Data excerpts
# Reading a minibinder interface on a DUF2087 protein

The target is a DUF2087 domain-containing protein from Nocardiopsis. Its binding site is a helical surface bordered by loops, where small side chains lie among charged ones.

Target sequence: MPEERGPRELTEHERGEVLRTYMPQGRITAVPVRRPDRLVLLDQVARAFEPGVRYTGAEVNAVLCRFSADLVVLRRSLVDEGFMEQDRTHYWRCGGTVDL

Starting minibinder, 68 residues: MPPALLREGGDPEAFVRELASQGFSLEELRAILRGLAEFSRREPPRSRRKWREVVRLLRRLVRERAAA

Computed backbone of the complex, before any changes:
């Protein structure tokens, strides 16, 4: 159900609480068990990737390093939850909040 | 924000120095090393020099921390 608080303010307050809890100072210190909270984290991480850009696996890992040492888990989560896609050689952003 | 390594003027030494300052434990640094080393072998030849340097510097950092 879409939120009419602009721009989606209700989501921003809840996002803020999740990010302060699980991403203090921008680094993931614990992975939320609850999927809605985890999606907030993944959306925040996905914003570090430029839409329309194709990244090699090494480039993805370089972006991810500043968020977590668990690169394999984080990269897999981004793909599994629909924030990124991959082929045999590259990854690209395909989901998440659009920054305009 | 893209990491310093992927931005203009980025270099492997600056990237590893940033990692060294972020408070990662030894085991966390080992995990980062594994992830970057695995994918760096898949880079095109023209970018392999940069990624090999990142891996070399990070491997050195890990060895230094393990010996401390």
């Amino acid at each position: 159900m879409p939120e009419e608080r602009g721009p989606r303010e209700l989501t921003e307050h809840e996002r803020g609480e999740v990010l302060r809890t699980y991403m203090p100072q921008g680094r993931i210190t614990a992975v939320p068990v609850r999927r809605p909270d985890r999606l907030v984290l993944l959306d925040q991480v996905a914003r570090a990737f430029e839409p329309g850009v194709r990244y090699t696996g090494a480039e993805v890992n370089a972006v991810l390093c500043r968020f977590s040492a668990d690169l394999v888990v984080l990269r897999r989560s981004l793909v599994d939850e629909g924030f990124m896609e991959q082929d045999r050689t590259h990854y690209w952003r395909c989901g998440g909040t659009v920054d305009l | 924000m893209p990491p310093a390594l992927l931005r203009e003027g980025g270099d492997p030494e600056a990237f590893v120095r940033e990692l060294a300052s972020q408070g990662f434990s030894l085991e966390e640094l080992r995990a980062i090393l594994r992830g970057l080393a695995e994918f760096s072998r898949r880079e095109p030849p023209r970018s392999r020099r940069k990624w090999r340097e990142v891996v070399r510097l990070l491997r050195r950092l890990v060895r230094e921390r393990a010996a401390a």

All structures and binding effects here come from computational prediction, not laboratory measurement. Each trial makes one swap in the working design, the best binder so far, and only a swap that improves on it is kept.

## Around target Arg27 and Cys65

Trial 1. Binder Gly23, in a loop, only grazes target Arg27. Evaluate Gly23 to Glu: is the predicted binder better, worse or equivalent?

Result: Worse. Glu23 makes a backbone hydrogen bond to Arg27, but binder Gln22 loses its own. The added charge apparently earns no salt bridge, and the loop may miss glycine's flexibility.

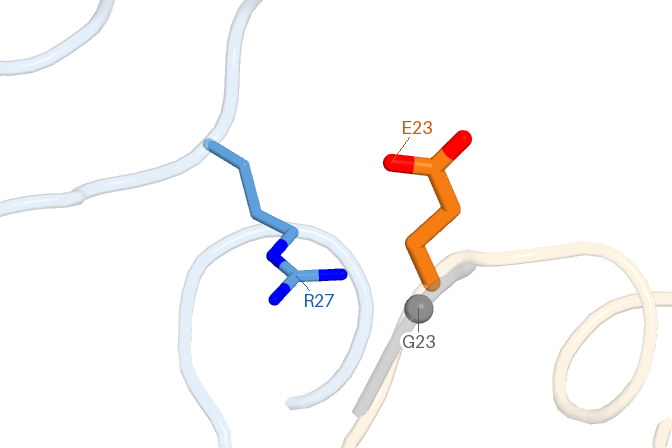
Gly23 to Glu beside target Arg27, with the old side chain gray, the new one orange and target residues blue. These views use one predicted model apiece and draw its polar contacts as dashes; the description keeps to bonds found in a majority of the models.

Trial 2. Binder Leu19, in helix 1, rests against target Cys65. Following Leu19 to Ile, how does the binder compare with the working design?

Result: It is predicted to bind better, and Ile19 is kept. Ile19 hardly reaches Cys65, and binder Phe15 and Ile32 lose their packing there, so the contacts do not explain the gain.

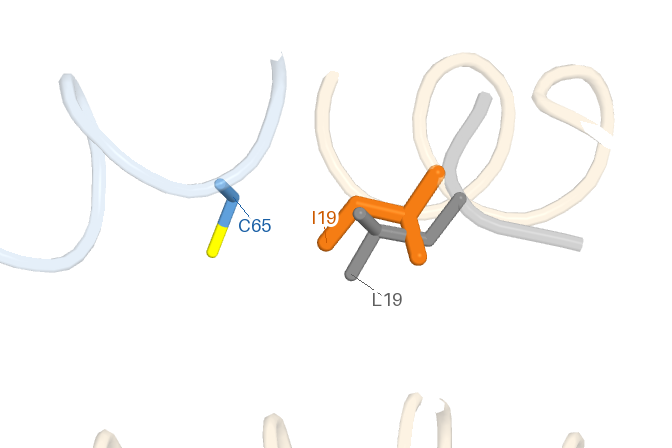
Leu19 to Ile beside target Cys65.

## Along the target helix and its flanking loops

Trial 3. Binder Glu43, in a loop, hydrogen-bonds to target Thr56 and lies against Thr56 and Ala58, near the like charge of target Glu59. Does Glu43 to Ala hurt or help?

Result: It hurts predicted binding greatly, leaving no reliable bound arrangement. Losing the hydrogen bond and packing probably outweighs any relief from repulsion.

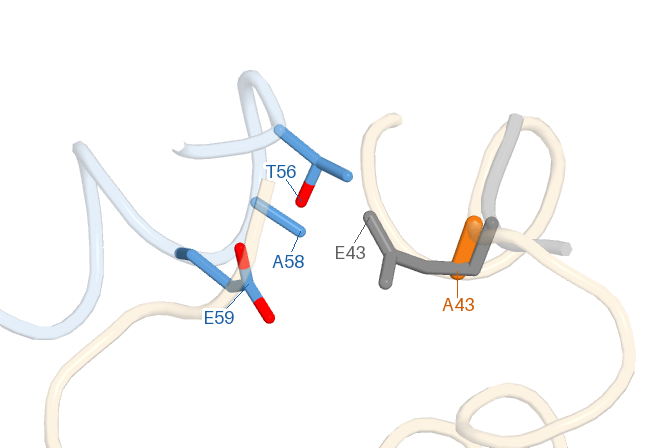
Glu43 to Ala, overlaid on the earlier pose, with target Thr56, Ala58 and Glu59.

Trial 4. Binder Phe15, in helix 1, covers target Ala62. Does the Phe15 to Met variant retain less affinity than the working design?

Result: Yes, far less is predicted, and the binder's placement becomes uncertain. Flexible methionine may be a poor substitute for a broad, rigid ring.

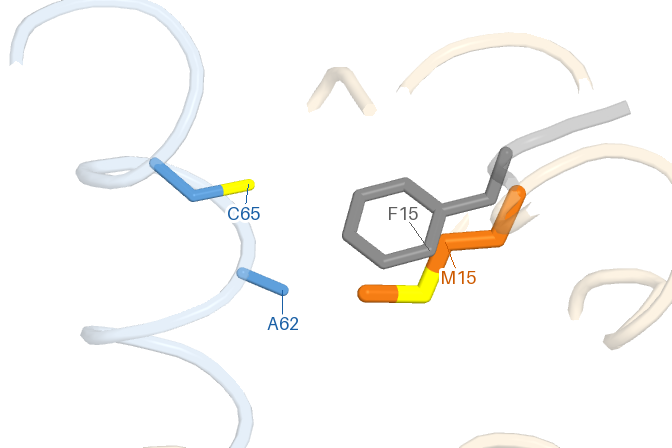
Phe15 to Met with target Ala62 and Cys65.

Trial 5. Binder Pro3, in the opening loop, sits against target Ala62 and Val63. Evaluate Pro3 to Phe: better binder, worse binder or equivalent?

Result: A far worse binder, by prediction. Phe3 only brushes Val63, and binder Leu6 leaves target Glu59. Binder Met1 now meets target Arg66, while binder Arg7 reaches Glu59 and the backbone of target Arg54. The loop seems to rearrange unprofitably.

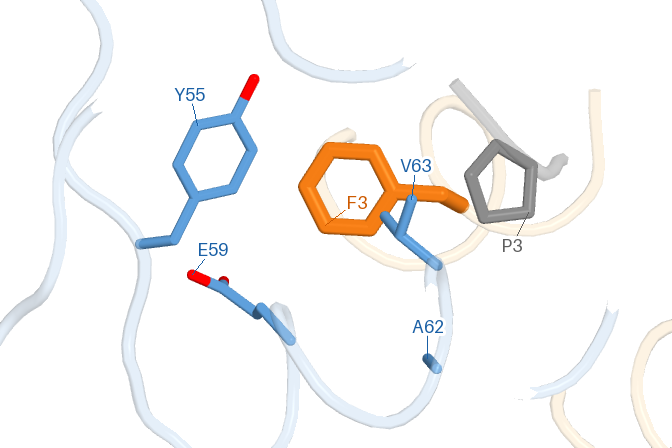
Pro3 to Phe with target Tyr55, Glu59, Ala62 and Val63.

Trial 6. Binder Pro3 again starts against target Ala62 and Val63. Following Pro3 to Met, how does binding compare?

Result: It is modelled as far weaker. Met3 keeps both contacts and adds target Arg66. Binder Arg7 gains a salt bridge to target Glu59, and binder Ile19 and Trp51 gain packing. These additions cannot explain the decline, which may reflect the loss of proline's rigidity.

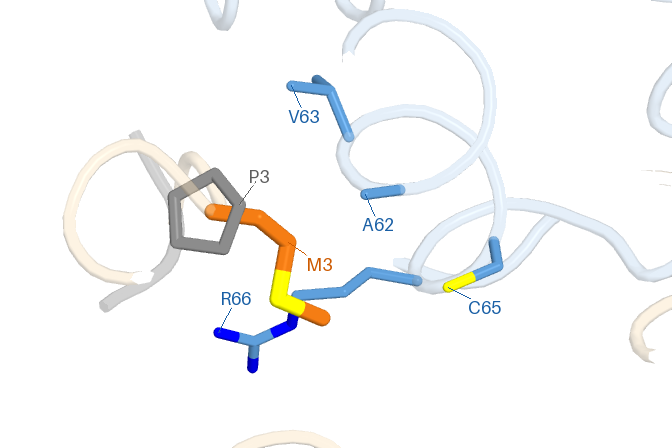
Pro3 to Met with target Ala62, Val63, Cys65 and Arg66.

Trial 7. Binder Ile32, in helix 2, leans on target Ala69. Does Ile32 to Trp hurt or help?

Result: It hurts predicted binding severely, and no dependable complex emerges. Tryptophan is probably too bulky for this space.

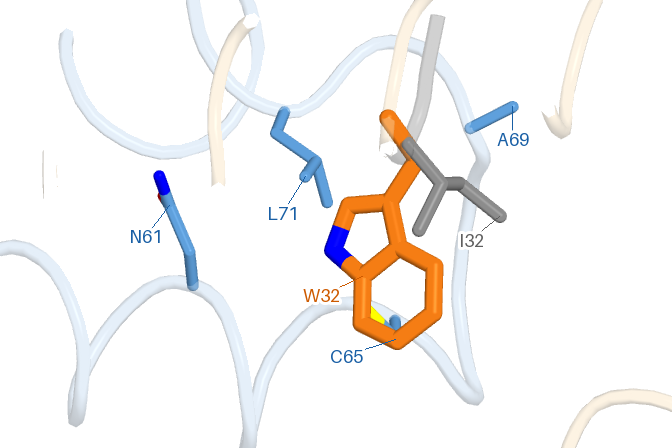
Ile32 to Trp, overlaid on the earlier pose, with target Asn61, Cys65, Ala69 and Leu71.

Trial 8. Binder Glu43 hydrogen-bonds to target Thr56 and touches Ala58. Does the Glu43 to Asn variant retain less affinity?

### WHAT THIS TASK INVOLVES
Give again the stretch of lines above from the one with "Phe15 to Met with target Ala62 and Cys65." through the one with "Result: It is modelled", both ends kept, and copy no pictures.

### WRITTEN REPLY
Phe15 to Met with target Ala62 and Cys65.

Trial 5. Binder Pro3, in the opening loop, sits against target Ala62 and Val63. Evaluate Pro3 to Phe: better binder, worse binder or equivalent?

Result: A far worse binder, by prediction. Phe3 only brushes Val63, and binder Leu6 leaves target Glu59. Binder Met1 now meets target Arg66, while binder Arg7 reaches Glu59 and the backbone of target Arg54. The loop seems to rearrange unprofitably.

Pro3 to Phe with target Tyr55, Glu59, Ala62 and Val63.

Trial 6. Binder Pro3 again starts against target Ala62 and Val63. Following Pro3 to Met, how does binding compare?

Result: It is modelled as far weaker. Met3 keeps both contacts and adds target Arg66. Binder Arg7 gains a salt bridge to target Glu59, and binder Ile19 and Trp51 gain packing. These additions cannot explain the decline, which may reflect the loss of proline's rigidity.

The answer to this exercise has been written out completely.